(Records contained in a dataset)
Segment Open
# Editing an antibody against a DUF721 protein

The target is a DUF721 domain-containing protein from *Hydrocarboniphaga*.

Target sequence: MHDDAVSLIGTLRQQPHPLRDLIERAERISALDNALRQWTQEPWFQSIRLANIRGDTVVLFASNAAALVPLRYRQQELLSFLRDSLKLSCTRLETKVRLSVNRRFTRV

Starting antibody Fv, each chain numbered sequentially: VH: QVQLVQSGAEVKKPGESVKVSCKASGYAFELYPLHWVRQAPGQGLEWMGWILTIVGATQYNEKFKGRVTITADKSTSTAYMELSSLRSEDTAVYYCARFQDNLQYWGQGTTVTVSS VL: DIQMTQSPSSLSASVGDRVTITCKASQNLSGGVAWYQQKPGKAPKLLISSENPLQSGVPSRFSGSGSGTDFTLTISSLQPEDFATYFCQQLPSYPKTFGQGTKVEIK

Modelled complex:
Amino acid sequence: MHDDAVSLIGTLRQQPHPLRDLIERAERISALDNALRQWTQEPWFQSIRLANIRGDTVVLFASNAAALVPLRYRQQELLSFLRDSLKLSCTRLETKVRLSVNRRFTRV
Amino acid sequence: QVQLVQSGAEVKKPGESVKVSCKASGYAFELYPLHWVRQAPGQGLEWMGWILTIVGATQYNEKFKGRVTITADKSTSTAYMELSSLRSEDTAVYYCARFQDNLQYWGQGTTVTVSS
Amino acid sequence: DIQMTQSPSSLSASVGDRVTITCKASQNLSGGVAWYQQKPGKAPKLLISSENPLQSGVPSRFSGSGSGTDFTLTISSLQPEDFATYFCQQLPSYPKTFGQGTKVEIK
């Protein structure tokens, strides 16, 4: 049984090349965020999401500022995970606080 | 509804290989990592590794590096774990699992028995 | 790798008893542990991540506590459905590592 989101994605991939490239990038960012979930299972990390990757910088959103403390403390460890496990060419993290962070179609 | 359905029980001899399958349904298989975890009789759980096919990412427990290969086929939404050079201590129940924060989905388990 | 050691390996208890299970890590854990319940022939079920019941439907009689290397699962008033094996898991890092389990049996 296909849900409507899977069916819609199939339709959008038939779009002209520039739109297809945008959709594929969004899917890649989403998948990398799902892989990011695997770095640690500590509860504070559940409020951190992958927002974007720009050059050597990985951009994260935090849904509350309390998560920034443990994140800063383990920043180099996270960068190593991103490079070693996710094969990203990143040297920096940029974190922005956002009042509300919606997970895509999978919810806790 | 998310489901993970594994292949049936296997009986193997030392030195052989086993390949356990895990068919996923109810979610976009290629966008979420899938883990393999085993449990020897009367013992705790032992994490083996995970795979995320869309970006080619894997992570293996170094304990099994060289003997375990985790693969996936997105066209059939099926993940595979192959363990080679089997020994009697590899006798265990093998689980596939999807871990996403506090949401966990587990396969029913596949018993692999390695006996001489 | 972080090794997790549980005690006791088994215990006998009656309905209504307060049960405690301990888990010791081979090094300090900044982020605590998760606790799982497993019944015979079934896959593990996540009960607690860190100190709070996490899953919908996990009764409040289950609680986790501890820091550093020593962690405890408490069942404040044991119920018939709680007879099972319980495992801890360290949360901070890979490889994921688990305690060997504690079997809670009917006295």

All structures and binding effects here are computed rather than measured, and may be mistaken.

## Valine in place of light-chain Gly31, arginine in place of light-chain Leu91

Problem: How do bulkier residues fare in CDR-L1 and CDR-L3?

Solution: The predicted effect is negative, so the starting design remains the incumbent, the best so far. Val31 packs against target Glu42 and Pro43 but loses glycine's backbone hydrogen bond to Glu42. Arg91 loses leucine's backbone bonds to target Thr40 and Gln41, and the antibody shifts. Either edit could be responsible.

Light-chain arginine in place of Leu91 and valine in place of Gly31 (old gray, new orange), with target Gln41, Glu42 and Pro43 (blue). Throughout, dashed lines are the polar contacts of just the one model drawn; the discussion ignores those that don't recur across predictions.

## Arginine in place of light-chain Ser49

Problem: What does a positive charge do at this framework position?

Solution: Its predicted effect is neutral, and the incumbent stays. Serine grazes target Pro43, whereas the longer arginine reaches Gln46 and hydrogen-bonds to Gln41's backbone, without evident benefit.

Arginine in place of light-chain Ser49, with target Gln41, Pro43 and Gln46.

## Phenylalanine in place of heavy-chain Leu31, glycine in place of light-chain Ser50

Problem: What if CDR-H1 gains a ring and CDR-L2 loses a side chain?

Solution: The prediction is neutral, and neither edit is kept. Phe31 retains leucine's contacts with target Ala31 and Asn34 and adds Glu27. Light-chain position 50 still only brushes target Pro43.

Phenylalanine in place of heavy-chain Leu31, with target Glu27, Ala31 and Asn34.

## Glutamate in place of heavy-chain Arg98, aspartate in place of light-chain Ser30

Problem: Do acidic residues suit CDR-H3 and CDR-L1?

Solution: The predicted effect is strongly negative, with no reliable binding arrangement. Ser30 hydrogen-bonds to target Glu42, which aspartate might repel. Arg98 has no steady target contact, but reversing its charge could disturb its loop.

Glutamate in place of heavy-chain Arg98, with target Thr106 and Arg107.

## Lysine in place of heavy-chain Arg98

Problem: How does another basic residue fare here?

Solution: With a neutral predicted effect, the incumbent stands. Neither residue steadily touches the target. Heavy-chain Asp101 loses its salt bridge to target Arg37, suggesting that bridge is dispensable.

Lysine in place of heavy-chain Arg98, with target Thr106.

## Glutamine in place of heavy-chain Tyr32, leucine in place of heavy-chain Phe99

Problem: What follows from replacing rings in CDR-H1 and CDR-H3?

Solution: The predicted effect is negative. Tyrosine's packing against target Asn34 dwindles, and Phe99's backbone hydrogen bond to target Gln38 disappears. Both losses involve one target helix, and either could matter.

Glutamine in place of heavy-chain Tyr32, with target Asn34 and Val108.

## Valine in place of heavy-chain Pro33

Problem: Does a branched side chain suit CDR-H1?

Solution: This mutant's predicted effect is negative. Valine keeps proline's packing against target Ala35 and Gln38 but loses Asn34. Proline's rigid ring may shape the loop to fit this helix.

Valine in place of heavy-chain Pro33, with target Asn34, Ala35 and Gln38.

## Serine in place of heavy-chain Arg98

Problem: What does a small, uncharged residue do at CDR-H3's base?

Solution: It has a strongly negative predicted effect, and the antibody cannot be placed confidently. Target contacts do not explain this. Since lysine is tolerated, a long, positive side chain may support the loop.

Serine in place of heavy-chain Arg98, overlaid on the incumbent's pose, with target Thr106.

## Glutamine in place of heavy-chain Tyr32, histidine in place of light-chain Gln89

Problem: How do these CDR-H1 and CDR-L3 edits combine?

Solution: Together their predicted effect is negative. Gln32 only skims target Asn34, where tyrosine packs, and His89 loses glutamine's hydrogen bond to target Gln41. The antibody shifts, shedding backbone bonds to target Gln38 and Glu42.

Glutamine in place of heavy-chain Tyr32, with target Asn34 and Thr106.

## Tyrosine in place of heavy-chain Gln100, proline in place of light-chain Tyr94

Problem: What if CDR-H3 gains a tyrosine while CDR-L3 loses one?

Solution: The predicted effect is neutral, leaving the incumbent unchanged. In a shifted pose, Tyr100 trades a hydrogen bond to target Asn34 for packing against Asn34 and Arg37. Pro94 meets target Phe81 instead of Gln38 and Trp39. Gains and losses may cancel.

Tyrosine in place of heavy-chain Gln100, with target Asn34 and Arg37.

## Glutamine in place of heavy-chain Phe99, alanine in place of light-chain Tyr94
Segment Closed
Segment Open
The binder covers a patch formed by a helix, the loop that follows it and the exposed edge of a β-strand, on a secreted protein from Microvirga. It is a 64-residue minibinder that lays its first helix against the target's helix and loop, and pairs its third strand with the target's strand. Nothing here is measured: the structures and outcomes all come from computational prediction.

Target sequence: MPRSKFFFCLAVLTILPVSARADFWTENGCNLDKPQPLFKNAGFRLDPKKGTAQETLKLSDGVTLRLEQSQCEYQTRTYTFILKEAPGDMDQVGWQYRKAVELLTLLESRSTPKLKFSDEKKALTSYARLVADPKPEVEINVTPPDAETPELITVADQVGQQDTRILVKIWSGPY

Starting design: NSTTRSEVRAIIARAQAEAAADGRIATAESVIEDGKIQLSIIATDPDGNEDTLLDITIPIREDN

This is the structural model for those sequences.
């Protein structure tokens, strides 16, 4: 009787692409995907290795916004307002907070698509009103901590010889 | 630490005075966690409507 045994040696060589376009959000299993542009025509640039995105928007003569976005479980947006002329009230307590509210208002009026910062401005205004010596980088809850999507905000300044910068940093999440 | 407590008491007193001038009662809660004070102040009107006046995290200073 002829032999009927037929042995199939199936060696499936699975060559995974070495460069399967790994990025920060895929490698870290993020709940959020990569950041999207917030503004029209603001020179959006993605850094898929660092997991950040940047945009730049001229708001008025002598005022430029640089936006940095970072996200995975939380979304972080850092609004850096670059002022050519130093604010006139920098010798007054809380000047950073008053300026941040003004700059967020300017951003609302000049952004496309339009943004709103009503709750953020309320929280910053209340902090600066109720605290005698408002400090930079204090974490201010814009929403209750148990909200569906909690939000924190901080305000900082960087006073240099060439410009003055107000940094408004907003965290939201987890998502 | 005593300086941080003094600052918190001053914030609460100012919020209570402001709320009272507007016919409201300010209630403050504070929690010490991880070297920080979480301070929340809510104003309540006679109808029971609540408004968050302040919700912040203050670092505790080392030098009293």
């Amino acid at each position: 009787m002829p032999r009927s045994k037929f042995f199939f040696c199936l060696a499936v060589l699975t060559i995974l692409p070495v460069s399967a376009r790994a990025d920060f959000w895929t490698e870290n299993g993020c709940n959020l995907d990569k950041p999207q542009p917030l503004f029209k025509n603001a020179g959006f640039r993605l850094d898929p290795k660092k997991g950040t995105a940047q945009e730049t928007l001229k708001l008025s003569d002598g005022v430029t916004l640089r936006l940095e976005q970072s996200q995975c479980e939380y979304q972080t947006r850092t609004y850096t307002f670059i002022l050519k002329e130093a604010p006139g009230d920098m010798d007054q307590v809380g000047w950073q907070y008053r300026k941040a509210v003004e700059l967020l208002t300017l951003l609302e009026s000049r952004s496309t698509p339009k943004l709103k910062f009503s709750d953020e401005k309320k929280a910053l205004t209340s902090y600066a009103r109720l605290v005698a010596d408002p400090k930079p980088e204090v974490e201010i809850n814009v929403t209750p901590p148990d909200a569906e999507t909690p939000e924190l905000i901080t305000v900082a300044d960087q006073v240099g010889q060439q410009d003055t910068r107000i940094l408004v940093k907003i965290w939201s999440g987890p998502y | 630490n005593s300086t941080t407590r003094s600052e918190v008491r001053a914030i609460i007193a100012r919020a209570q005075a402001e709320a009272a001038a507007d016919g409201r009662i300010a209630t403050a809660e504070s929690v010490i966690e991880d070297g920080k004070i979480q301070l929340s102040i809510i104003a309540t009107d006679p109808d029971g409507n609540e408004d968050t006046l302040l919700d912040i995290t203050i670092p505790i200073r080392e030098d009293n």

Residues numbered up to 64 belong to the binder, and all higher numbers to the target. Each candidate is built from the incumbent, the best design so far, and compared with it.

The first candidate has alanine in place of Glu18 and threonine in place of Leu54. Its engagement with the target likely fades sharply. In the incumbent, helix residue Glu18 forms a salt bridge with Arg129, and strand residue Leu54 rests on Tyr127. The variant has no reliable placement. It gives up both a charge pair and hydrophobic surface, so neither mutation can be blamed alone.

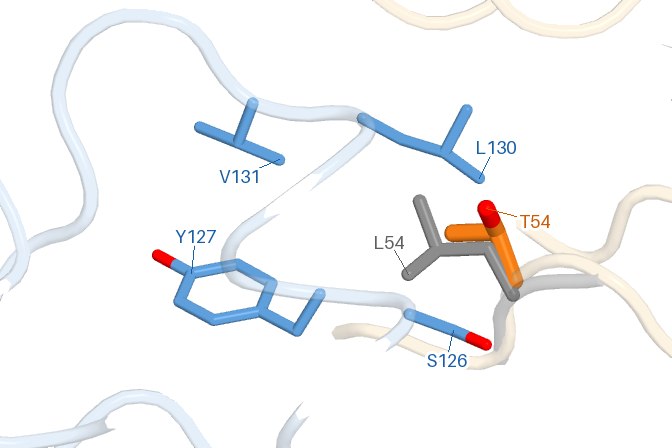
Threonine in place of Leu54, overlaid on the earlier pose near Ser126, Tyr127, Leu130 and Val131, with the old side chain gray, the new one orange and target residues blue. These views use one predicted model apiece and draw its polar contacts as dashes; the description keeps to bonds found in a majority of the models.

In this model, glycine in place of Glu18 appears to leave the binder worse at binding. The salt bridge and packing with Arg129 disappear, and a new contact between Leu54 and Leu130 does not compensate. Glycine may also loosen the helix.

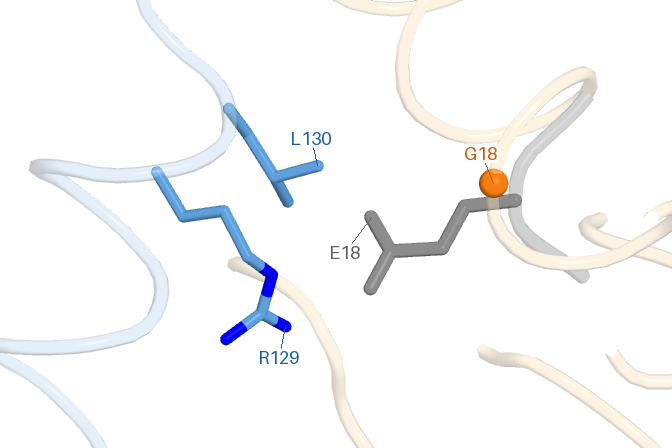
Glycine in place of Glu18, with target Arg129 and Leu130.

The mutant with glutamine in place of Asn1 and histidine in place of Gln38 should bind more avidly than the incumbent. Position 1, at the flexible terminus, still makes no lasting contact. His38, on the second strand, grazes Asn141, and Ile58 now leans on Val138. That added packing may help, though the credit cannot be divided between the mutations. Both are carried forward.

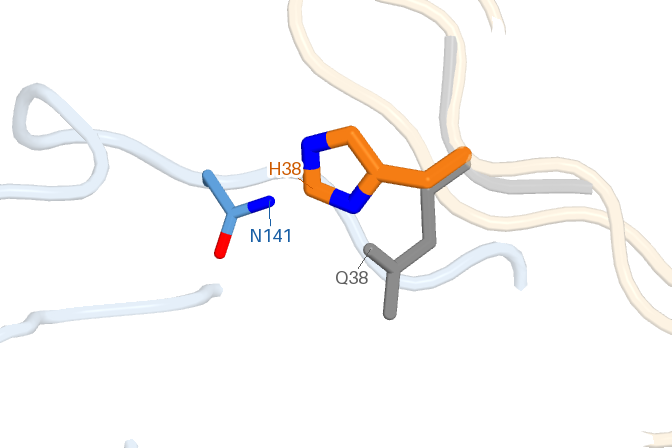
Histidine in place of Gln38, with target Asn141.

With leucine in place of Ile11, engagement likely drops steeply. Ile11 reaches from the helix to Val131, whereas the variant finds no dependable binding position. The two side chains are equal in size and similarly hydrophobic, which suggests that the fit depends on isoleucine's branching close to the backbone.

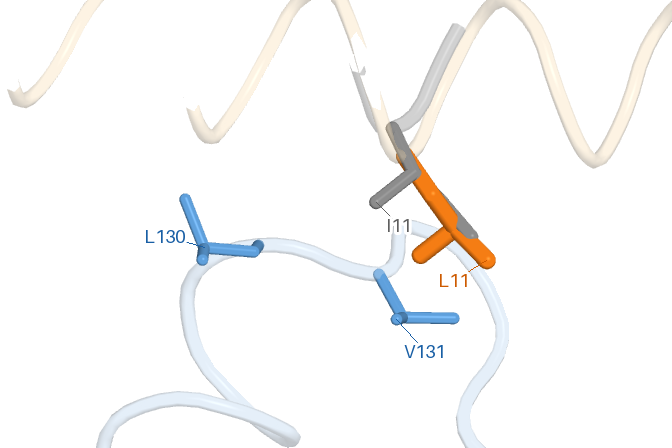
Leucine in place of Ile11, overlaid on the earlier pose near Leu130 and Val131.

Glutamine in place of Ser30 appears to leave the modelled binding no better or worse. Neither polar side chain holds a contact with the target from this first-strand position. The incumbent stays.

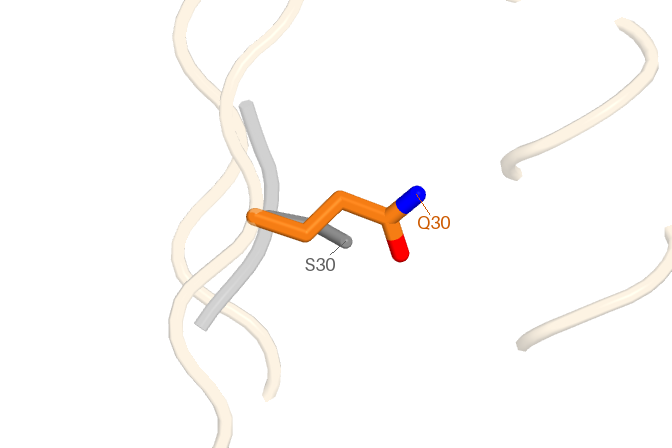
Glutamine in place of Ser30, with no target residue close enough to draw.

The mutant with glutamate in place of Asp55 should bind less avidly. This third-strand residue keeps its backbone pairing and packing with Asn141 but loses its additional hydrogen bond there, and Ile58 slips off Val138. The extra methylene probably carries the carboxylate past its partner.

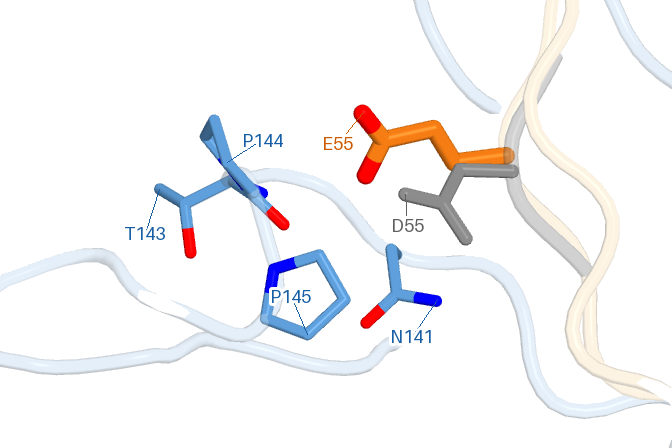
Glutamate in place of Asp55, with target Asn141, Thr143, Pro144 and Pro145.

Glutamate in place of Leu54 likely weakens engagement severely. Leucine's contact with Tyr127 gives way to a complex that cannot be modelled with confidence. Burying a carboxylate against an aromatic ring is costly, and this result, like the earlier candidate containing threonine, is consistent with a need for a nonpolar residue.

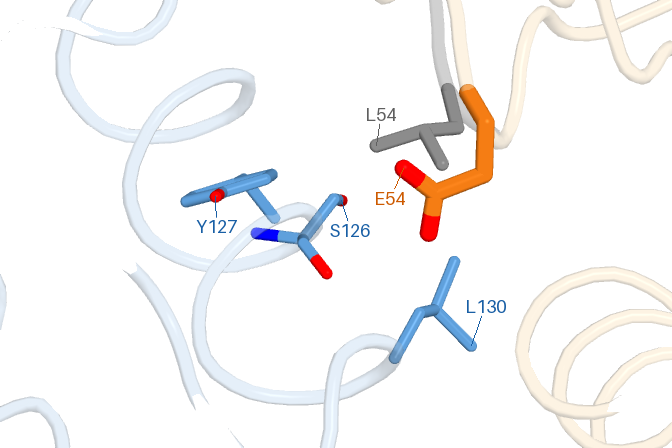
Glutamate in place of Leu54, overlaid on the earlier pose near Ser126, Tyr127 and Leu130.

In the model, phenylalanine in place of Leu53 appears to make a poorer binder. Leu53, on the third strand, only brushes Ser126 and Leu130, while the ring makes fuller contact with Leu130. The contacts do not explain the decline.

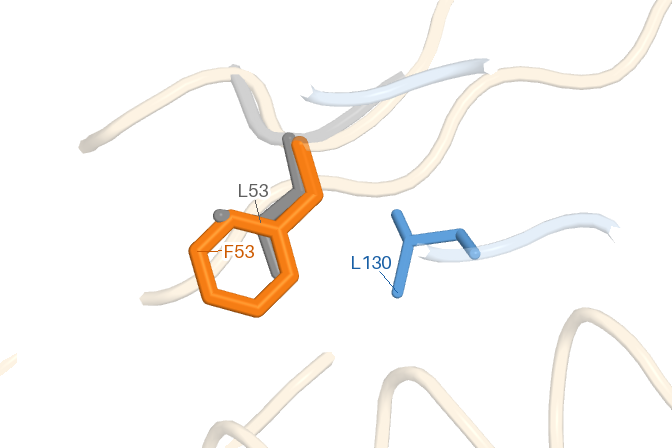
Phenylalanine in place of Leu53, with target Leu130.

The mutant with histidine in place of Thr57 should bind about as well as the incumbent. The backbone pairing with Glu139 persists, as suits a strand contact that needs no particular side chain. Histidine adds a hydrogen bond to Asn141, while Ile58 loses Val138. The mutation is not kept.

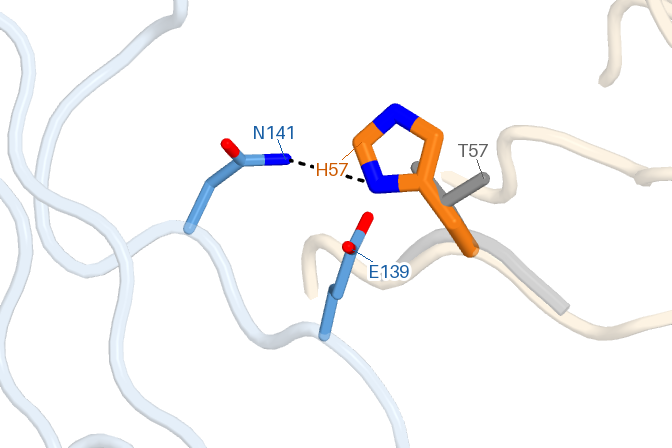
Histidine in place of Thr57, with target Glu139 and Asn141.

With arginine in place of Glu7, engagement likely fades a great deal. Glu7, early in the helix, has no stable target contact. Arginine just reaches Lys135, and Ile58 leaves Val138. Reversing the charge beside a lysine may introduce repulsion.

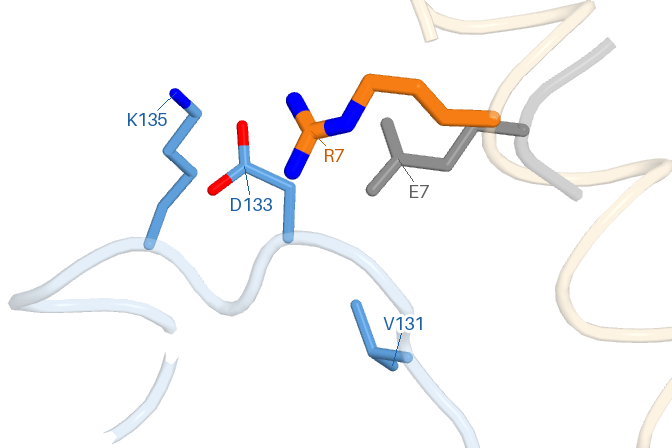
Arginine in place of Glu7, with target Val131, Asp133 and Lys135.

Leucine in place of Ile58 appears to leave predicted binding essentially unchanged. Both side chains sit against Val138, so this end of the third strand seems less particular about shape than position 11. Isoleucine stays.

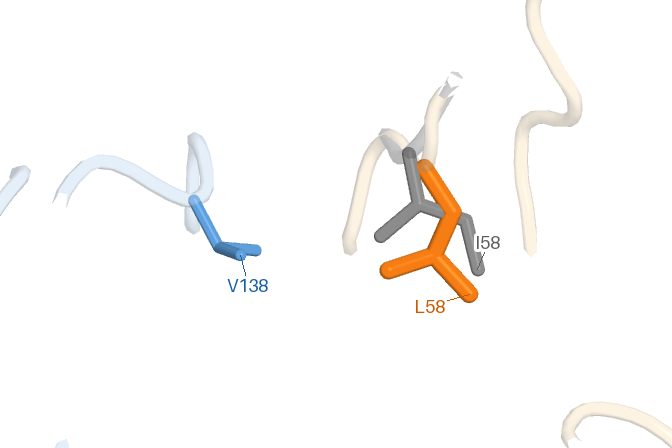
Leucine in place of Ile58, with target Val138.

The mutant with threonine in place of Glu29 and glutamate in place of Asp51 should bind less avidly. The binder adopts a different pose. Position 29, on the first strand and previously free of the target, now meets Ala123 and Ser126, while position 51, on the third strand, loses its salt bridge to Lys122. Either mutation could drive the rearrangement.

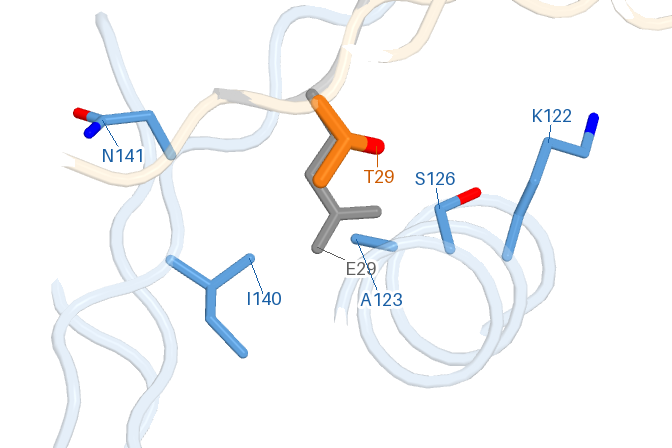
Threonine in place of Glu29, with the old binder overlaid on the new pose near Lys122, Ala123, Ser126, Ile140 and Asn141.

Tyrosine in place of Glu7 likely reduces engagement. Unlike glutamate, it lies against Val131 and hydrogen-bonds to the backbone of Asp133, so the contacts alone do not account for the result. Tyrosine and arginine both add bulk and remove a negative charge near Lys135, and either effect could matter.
Segment Closed
▶ **TASK BRIEF**: The lines above, starting at the one with "Solution: The predicted effect is strongly" and ending at the one with "Problem: How does", are the only ones to return, exactly as written.

▶ **TASK RESPONSE**:
Solution: The predicted effect is strongly negative, with no reliable binding arrangement. Ser30 hydrogen-bonds to target Glu42, which aspartate might repel. Arg98 has no steady target contact, but reversing its charge could disturb its loop.

Glutamate in place of heavy-chain Arg98, with target Thr106 and Arg107.

## Lysine in place of heavy-chain Arg98

Problem: How does another basic residue fare here?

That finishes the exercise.